My stomach drops. “What?”

“I watched you graduate. I followed you when you moved. I’ve been in every city. Every street. I stood across the road while you kissed men who didn’t know your name, who didn’t deserve to fucking breathe the same air as you.”

I go cold. My lips part—but no sound comes out.

“I waited,” he says, the words grinding from his throat like they cost blood.

“I waited until you smiled without looking over your shoulder. Until you slept without locking the closet door. Until I thought maybe you’d forgotten what it felt like to be hunted.

” He leans closer. His voice drops to a growl. “But you were still humming.”

The back of my neck prickles.

“I heard it,” he breathes. “In a video.

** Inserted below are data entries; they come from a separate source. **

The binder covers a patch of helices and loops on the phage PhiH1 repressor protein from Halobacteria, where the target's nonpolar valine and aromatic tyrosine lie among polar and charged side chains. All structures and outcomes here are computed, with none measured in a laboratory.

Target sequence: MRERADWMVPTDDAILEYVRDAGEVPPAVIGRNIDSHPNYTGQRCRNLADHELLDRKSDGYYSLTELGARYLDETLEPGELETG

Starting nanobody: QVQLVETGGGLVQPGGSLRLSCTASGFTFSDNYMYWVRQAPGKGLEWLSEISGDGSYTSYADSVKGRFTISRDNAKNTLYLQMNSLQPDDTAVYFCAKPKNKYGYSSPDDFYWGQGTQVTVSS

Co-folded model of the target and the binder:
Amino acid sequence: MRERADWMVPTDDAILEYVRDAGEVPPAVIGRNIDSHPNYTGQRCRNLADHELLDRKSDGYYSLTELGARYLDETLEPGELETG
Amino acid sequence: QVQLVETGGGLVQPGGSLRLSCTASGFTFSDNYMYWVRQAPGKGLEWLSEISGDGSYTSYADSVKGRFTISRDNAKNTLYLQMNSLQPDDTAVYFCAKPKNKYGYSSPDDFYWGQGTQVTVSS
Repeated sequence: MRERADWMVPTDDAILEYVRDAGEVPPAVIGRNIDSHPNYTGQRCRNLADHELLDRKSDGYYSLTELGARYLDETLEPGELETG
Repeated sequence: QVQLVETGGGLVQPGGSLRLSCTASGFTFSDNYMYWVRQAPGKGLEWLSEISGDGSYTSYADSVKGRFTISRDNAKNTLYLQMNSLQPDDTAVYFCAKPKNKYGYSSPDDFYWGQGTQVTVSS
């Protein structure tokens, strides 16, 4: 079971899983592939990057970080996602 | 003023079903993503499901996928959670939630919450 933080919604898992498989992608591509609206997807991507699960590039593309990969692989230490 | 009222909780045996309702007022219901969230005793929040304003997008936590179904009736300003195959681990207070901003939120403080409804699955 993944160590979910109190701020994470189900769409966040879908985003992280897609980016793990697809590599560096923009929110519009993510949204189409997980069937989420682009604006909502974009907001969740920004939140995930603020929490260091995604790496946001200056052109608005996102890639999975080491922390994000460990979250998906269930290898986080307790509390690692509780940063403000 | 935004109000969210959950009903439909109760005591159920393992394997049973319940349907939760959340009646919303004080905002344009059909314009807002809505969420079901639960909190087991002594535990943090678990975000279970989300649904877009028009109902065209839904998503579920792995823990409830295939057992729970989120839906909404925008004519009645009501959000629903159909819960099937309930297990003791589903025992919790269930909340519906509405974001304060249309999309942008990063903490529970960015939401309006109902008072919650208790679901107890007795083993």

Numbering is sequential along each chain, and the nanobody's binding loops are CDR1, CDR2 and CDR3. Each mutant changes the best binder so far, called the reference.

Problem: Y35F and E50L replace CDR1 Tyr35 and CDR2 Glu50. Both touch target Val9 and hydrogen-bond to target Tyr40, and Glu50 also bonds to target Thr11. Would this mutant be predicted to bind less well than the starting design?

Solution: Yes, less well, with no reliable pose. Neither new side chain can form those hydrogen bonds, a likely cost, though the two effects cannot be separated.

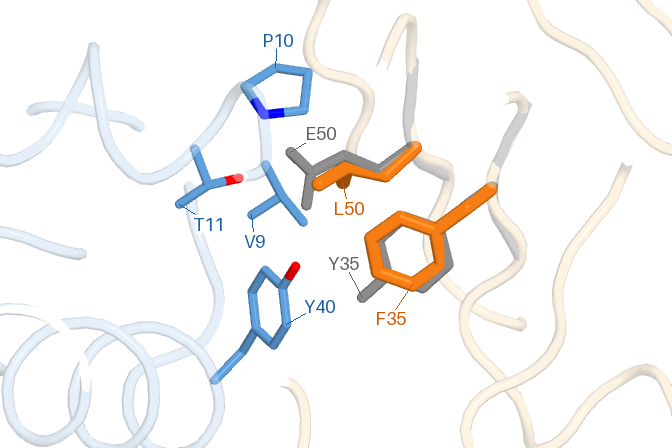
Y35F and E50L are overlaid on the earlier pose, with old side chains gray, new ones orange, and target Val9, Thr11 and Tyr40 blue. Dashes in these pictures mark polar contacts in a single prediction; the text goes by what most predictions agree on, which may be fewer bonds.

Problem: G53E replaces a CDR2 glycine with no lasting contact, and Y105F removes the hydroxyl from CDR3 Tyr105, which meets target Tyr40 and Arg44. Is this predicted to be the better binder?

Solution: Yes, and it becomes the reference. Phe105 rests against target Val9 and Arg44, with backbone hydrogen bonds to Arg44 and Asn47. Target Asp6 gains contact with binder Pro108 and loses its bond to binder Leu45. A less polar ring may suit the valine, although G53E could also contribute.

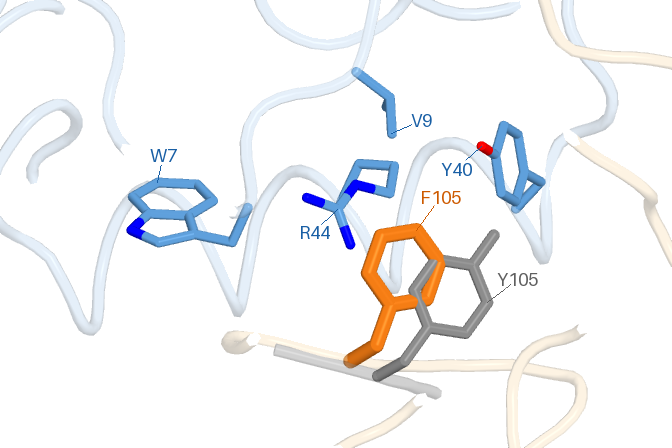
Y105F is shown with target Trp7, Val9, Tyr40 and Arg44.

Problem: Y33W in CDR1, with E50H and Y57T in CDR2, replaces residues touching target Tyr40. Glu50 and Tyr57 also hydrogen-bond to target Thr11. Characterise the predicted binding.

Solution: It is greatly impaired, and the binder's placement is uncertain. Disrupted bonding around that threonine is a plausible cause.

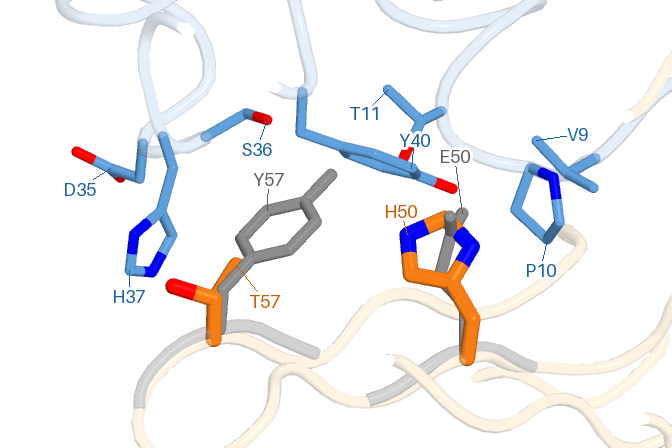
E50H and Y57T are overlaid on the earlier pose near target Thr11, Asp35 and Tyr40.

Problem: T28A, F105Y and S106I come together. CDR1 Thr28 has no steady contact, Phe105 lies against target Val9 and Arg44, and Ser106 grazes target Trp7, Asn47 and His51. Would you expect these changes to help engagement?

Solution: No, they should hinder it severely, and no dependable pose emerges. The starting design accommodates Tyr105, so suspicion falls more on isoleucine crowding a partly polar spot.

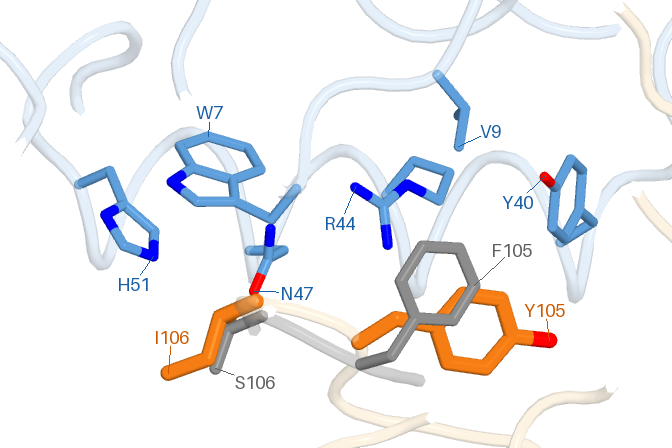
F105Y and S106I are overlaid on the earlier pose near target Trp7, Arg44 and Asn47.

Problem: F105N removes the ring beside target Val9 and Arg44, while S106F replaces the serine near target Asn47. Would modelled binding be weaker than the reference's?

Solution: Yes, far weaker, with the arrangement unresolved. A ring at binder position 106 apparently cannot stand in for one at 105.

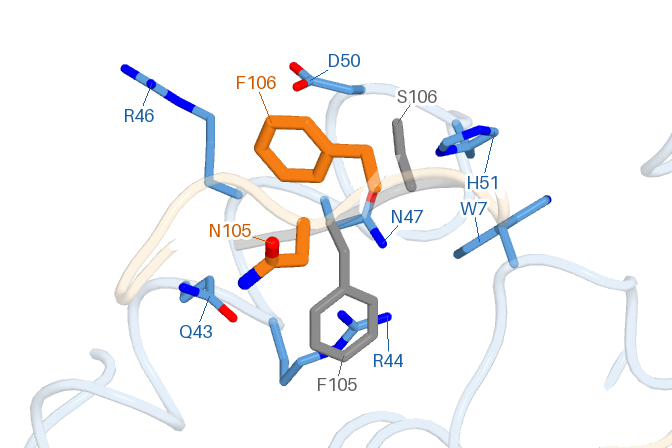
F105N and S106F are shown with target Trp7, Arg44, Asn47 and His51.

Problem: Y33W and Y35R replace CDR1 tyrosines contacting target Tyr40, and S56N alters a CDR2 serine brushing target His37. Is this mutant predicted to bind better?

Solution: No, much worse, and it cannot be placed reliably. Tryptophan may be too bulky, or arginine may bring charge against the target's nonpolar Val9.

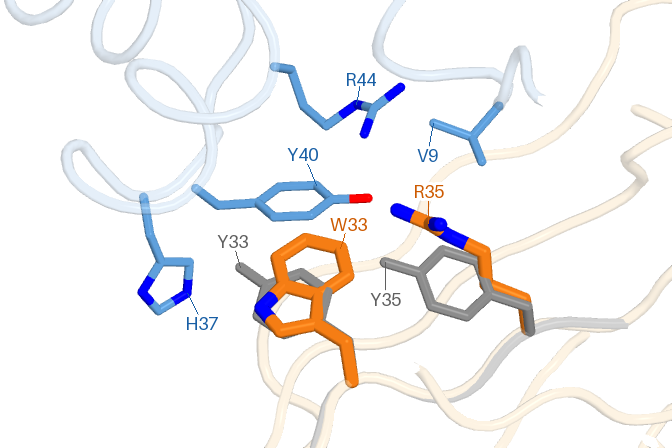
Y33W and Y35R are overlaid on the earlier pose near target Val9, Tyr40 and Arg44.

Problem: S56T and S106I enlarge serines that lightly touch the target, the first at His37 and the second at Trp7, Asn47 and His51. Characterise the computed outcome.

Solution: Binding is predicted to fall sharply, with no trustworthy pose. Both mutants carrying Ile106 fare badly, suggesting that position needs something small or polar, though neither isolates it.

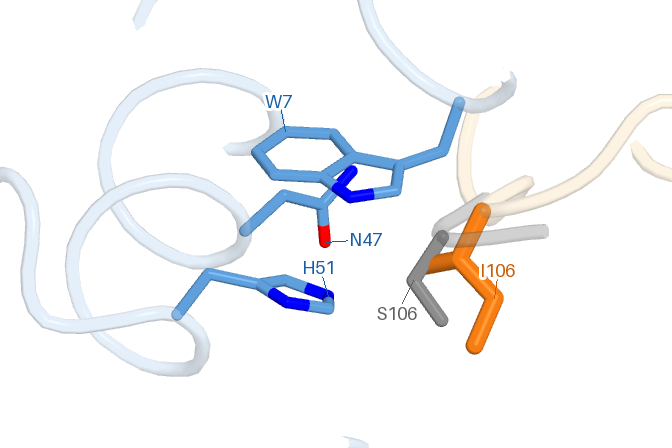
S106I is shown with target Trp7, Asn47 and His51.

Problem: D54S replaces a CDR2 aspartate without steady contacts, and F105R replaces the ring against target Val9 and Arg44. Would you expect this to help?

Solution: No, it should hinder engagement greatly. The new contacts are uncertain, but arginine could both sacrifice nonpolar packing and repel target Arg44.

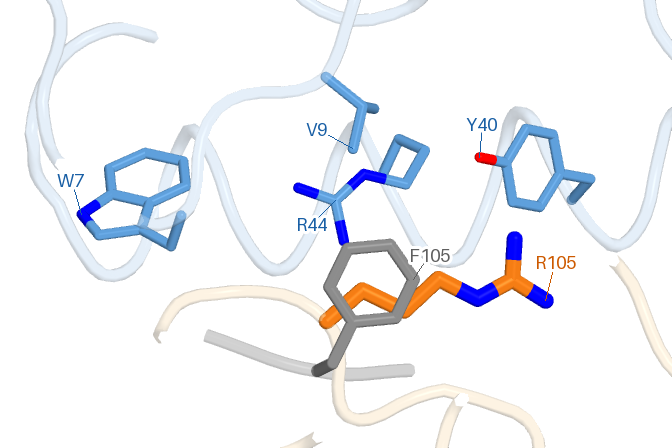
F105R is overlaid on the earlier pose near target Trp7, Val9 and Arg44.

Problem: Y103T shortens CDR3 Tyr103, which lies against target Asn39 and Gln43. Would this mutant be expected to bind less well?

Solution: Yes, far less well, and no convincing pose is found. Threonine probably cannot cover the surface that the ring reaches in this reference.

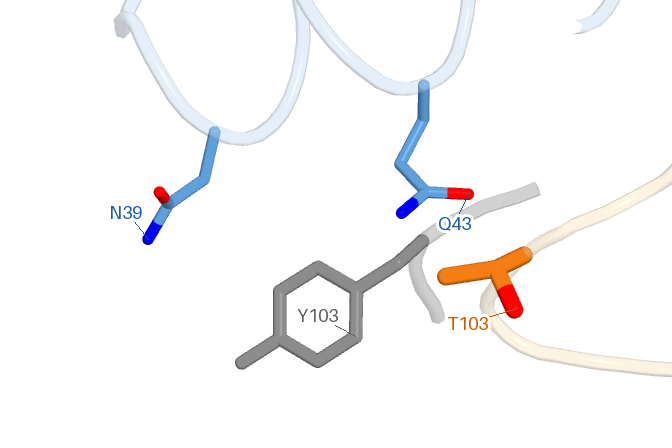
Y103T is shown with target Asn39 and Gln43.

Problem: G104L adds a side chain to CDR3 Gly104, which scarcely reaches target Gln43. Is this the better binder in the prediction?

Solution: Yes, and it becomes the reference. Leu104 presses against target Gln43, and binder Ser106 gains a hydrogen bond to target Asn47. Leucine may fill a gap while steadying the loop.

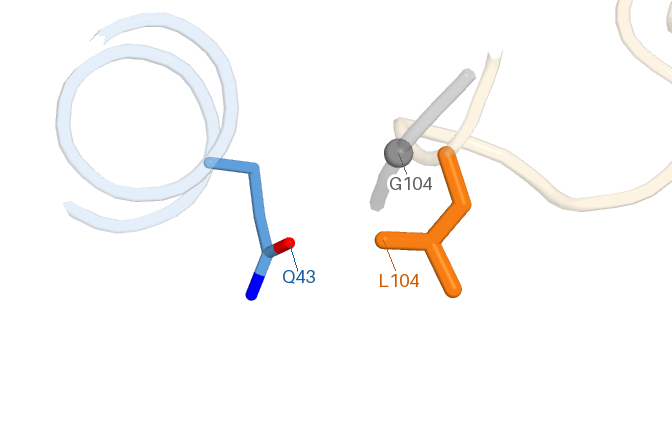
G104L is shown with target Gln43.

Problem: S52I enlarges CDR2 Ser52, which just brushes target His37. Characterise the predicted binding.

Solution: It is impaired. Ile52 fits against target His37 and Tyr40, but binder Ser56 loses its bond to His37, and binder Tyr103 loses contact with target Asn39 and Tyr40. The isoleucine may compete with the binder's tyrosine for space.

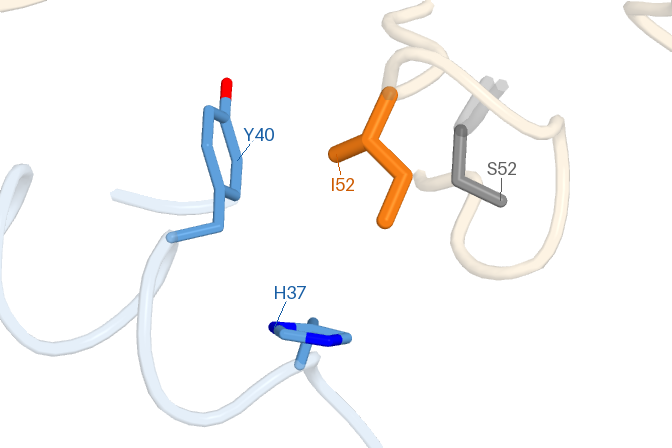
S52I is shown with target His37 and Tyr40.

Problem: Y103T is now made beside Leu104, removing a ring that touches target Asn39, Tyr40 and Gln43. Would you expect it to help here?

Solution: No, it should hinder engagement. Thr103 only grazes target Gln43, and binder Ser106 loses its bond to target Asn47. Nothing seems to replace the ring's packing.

In the background, barely audible. The same tune. Same cadence. You didn’t even know you were doing it.

” His voice lowers like he’s ashamed of what he’s about to admit.

“That’s when I knew you weren’t safe. Because you only ever hummed like that when you were trying to drown something out. ”

My throat tightens.

“And I knew,” he says, “that if he found you first, he’d take what I’d never forgive myself for losing.”